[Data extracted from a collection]
--------------------------------

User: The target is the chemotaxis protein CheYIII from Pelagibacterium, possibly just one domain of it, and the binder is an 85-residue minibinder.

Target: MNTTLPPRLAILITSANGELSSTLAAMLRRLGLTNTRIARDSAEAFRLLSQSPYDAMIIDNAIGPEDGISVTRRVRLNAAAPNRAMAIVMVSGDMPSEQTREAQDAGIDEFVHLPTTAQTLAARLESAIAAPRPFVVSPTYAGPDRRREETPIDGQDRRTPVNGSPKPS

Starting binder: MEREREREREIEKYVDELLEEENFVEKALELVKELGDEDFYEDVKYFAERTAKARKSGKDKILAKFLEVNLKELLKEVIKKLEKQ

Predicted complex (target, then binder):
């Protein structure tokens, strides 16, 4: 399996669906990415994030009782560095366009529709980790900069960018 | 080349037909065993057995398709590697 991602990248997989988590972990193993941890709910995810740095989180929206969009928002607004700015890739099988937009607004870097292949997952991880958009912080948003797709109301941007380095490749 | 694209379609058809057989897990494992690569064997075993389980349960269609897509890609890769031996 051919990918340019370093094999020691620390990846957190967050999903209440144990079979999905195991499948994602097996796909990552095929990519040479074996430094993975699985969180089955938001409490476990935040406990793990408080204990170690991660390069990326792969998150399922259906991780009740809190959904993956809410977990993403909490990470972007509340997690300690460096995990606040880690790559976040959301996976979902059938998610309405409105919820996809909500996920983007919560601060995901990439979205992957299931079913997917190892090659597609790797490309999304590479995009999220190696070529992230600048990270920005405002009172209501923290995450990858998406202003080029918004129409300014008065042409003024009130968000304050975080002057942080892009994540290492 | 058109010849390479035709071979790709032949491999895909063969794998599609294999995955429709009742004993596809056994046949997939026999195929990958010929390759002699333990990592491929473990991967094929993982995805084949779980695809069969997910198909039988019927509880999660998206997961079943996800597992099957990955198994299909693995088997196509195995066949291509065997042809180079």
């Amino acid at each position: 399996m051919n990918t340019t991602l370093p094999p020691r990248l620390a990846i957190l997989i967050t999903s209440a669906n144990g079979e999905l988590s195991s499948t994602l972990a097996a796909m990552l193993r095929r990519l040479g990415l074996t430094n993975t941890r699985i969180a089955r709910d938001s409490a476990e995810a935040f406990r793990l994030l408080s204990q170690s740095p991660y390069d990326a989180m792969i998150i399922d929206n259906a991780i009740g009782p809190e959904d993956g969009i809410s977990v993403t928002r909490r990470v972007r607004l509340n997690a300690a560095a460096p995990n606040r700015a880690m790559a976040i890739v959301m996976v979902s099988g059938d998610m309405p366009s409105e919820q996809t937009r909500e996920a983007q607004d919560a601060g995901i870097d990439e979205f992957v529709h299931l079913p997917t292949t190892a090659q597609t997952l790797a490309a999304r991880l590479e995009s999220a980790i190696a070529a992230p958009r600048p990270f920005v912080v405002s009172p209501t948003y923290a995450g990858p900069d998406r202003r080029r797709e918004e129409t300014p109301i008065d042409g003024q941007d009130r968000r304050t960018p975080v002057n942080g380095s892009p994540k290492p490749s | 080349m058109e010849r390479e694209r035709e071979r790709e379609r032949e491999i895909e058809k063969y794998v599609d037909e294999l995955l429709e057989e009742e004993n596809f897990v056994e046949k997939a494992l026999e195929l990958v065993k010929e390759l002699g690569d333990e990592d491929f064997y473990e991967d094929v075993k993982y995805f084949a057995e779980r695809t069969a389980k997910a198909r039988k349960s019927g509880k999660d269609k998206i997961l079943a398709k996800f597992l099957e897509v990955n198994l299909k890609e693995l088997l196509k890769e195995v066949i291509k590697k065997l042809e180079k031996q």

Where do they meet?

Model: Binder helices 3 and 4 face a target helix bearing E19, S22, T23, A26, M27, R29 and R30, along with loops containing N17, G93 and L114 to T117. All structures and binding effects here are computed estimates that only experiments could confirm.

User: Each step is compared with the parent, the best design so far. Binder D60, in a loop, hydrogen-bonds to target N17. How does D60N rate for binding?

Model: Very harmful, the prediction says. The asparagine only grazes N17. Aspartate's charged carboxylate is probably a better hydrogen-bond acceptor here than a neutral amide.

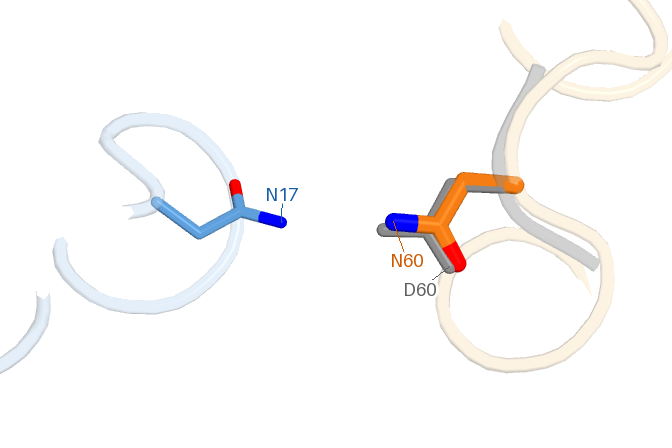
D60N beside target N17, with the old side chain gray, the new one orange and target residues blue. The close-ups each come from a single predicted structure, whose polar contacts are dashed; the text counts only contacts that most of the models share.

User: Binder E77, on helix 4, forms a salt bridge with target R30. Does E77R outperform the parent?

--------------------------------

Apart from the pictures, every line above must be printed exactly.

User: The target is the chemotaxis protein CheYIII from Pelagibacterium, possibly just one domain of it, and the binder is an 85-residue minibinder.

Target: MNTTLPPRLAILITSANGELSSTLAAMLRRLGLTNTRIARDSAEAFRLLSQSPYDAMIIDNAIGPEDGISVTRRVRLNAAAPNRAMAIVMVSGDMPSEQTREAQDAGIDEFVHLPTTAQTLAARLESAIAAPRPFVVSPTYAGPDRRREETPIDGQDRRTPVNGSPKPS

Starting binder: MEREREREREIEKYVDELLEEENFVEKALELVKELGDEDFYEDVKYFAERTAKARKSGKDKILAKFLEVNLKELLKEVIKKLEKQ

Predicted complex (target, then binder):
């Protein structure tokens, strides 16, 4: 399996669906990415994030009782560095366009529709980790900069960018 | 080349037909065993057995398709590697 991602990248997989988590972990193993941890709910995810740095989180929206969009928002607004700015890739099988937009607004870097292949997952991880958009912080948003797709109301941007380095490749 | 694209379609058809057989897990494992690569064997075993389980349960269609897509890609890769031996 051919990918340019370093094999020691620390990846957190967050999903209440144990079979999905195991499948994602097996796909990552095929990519040479074996430094993975699985969180089955938001409490476990935040406990793990408080204990170690991660390069990326792969998150399922259906991780009740809190959904993956809410977990993403909490990470972007509340997690300690460096995990606040880690790559976040959301996976979902059938998610309405409105919820996809909500996920983007919560601060995901990439979205992957299931079913997917190892090659597609790797490309999304590479995009999220190696070529992230600048990270920005405002009172209501923290995450990858998406202003080029918004129409300014008065042409003024009130968000304050975080002057942080892009994540290492 | 058109010849390479035709071979790709032949491999895909063969794998599609294999995955429709009742004993596809056994046949997939026999195929990958010929390759002699333990990592491929473990991967094929993982995805084949779980695809069969997910198909039988019927509880999660998206997961079943996800597992099957990955198994299909693995088997196509195995066949291509065997042809180079």
């Amino acid at each position: 399996m051919n990918t340019t991602l370093p094999p020691r990248l620390a990846i957190l997989i967050t999903s209440a669906n144990g079979e999905l988590s195991s499948t994602l972990a097996a796909m990552l193993r095929r990519l040479g990415l074996t430094n993975t941890r699985i969180a089955r709910d938001s409490a476990e995810a935040f406990r793990l994030l408080s204990q170690s740095p991660y390069d990326a989180m792969i998150i399922d929206n259906a991780i009740g009782p809190e959904d993956g969009i809410s977990v993403t928002r909490r990470v972007r607004l509340n997690a300690a560095a460096p995990n606040r700015a880690m790559a976040i890739v959301m996976v979902s099988g059938d998610m309405p366009s409105e919820q996809t937009r909500e996920a983007q607004d919560a601060g995901i870097d990439e979205f992957v529709h299931l079913p997917t292949t190892a090659q597609t997952l790797a490309a999304r991880l590479e995009s999220a980790i190696a070529a992230p958009r600048p990270f920005v912080v405002s009172p209501t948003y923290a995450g990858p900069d998406r202003r080029r797709e918004e129409t300014p109301i008065d042409g003024q941007d009130r968000r304050t960018p975080v002057n942080g380095s892009p994540k290492p490749s | 080349m058109e010849r390479e694209r035709e071979r790709e379609r032949e491999i895909e058809k063969y794998v599609d037909e294999l995955l429709e057989e009742e004993n596809f897990v056994e046949k997939a494992l026999e195929l990958v065993k010929e390759l002699g690569d333990e990592d491929f064997y473990e991967d094929v075993k993982y995805f084949a057995e779980r695809t069969a389980k997910a198909r039988k349960s019927g509880k999660d269609k998206i997961l079943a398709k996800f597992l099957e897509v990955n198994l299909k890609e693995l088997l196509k890769e195995v066949i291509k590697k065997l042809e180079k031996q």

Where do they meet?

Model: Binder helices 3 and 4 face a target helix bearing E19, S22, T23, A26, M27, R29 and R30, along with loops containing N17, G93 and L114 to T117. All structures and binding effects here are computed estimates that only experiments could confirm.

User: Each step is compared with the parent, the best design so far. Binder D60, in a loop, hydrogen-bonds to target N17. How does D60N rate for binding?

Model: Very harmful, the prediction says. The asparagine only grazes N17. Aspartate's charged carboxylate is probably a better hydrogen-bond acceptor here than a neutral amide.

D60N beside target N17, with the old side chain gray, the new one orange and target residues blue. The close-ups each come from a single predicted structure, whose polar contacts are dashed; the text counts only contacts that most of the models share.

User: Binder E77, on helix 4, forms a salt bridge with target R30. Does E77R outperform the parent?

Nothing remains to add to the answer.